BIR clarifies issues on VAT exemption of medicines, medical devices for COVID-19

“Only the medicines and medical devices for COVID with the corresponding dosage strength, and dosage form and route of administration included in the consolidated Iist of VAT-Exempt Products submitted by the FDA to the BIR shall be considered as exempt from VAT.”
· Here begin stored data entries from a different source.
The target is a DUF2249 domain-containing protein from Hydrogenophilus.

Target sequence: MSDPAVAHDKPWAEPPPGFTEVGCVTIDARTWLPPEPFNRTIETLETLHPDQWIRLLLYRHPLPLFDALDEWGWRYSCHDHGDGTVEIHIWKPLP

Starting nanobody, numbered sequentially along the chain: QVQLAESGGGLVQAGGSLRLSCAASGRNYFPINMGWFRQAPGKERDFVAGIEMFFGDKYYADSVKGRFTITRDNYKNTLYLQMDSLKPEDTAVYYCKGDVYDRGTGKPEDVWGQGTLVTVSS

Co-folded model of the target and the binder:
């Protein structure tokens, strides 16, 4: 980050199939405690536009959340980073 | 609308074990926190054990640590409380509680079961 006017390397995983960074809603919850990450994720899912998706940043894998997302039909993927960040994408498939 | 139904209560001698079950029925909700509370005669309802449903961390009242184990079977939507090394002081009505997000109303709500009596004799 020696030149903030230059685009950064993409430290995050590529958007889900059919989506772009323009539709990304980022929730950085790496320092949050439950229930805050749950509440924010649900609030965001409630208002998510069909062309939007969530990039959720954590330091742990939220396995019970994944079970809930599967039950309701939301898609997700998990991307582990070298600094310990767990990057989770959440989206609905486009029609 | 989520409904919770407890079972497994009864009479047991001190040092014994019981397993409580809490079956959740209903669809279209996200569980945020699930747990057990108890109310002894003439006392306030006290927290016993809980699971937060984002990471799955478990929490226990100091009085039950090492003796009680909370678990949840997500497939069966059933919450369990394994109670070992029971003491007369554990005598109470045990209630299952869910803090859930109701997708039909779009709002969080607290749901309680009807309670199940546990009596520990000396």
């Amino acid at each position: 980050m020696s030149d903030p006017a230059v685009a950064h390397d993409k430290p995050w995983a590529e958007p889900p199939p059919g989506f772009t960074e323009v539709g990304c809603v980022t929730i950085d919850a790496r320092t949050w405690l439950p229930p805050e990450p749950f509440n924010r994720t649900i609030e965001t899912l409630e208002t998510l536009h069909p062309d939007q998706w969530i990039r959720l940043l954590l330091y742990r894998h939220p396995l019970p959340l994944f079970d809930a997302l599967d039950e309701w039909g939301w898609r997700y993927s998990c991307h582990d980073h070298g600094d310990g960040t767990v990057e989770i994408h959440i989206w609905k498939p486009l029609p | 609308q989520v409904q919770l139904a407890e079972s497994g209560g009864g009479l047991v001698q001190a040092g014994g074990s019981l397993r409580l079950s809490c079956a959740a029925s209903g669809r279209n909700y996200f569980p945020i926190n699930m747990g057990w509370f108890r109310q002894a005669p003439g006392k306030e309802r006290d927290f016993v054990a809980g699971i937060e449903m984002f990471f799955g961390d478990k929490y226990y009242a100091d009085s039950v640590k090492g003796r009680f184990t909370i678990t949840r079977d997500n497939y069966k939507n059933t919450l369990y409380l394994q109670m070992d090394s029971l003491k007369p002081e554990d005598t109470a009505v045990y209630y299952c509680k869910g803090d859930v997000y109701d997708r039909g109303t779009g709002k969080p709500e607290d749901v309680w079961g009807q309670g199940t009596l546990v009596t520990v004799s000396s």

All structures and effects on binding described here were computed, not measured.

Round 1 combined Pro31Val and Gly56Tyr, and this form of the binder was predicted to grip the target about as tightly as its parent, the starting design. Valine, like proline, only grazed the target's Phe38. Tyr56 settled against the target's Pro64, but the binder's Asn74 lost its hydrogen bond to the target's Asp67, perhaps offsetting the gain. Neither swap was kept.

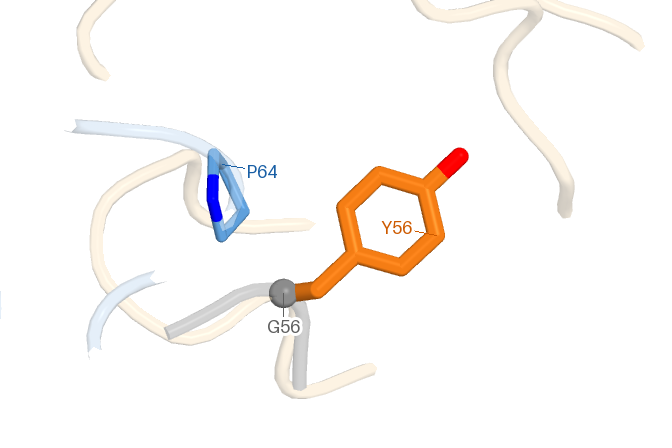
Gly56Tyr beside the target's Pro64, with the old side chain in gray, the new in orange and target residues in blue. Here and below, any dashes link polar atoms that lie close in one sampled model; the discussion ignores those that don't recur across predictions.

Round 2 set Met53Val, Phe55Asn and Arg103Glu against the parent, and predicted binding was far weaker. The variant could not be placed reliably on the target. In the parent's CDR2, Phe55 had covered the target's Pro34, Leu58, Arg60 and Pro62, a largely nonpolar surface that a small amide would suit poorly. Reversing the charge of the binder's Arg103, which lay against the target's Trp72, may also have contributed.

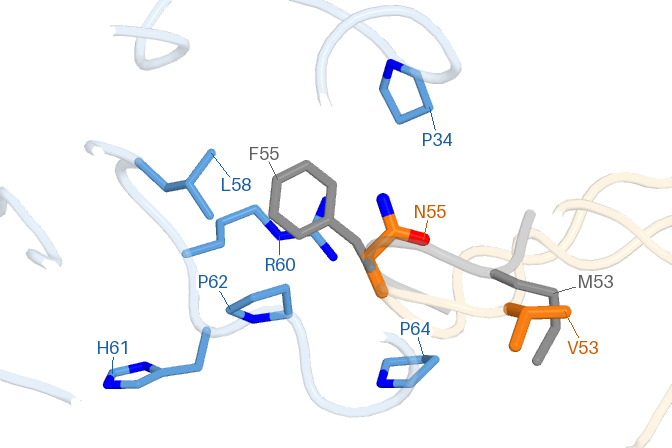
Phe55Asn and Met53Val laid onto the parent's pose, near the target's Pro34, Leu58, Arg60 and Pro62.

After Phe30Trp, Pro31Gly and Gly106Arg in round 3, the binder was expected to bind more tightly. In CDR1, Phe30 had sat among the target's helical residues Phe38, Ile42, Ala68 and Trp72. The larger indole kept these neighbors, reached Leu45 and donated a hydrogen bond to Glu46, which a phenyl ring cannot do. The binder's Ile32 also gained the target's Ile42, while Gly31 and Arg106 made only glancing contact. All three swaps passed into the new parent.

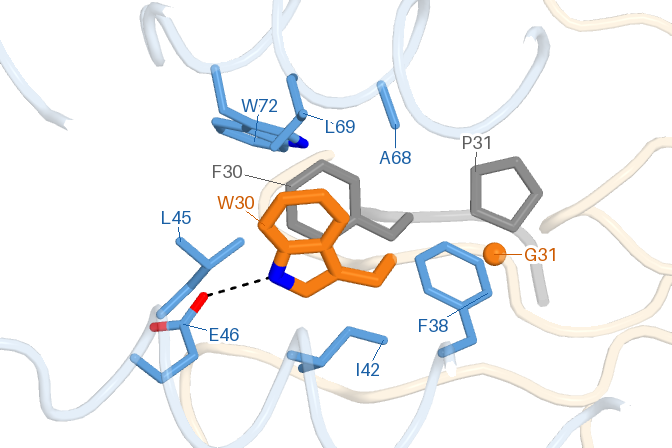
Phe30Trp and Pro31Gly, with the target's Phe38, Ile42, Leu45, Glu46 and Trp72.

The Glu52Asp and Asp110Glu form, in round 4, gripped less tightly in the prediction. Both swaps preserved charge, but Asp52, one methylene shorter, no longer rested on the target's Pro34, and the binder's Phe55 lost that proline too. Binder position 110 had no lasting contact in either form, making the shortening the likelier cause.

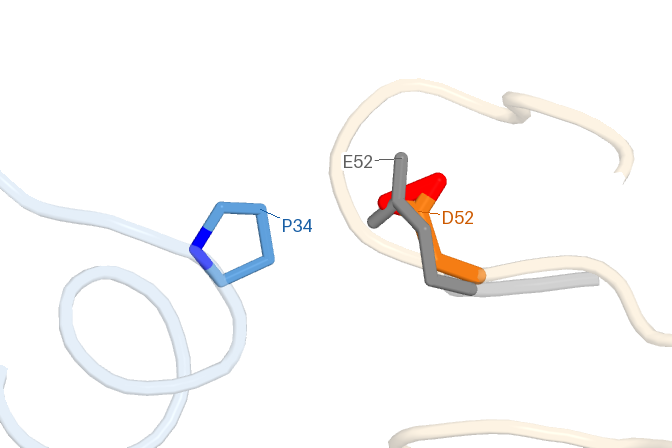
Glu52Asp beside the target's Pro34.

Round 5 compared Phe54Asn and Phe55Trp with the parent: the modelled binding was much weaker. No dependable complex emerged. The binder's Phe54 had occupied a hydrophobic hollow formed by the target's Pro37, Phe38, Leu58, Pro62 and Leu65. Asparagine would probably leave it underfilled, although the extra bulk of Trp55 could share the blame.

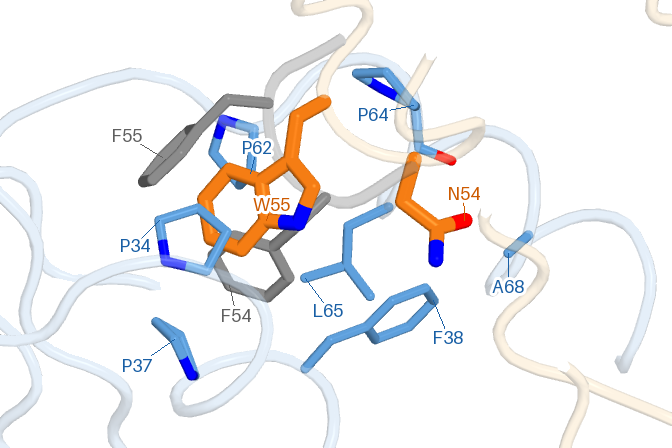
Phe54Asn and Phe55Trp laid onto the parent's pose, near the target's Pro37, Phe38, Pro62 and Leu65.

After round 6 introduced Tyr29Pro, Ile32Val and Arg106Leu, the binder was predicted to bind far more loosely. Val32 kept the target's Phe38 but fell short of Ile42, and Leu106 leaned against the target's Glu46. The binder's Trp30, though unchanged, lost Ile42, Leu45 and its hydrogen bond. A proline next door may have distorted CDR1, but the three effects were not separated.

This is among the several clarifications made by the Bureau of Internal Revenue (BIR) when it issued Revenue Memorandum Circular No. 99-2021 last September 1, in response to concerns and issues it received from stakeholders relative to the VAT exemption of medicines for diabetes, high cholesterol, hypertension, cancer, mental illness, tuberculosis, kidney diseases, drugs and vaccines, and medical devices prescribed and directly used for COVID-19 treatment under the Tax Code, as amended by the TRAIN Law and the CREATE Act.

As stated in the Circular, the VAT exemption of said medicines and medical devices shall take effect on the date of publication by the Food and Drug Administration (FDA) of the consolidated list of VAT-Exempt Products, which was on June 17, 2021.

On the treatment of unutilized input VAT on the now VAT-exempt on-hand inventories, taxpayers are advised to follow and observe Item No. 2, Section 3 (Transitory Provisions) of RR No. 4-2021 which reads: “The taxpayer shall treat the resulting excess taxes paid due to the inclusion in the items exempt from VAT or adjustment in percentage tax rates, as the case may be, in the following manner: a. Unutilized VAT paid on local purchases and importation under subsections 4.109- 1(B)(aa)(ii) and 4.109-1(B)(bb) hereof from their specified effectivity under RA No. 11534 on January 1, 2021 until the effectivity of these Regulations may be carried-over to the succeeding taxable quarter/s or be charged as part of cost, pursuant to Section 110 of the Tax Code. Input VAT which are directly attributable to goods now classified as VAT-exempt may be allowed as part of cost. For input VAT that cannot be attributed to goods now classified as VAT-exempt, only a ratable portion thereof shall be charged to cost.”

No tax refund will be allowed for the supposed erroneously paid VAT on local purchases and importation. A tax refund may be allowed only in cases where there is a change of status from VAT to Non-VAT registration.

The Bureau further clarified that there is already a utilization of input tax when the corresponding VAT on the imported drugs or medicines has been claimed as input VAT credit in the monthly and quarterly VAT returns and consequently allocated to either VATable, zero-rated or exempt sales. Hence, claiming it again under Section 204 of the Tax Code is no longer permissible as this is already tantamount to claiming the alleged erroneously paid VAT twice. The input tax attributable to VAT-exempt sales shall not be allowed as credit against output VAT but should be treated as part of cost or expense.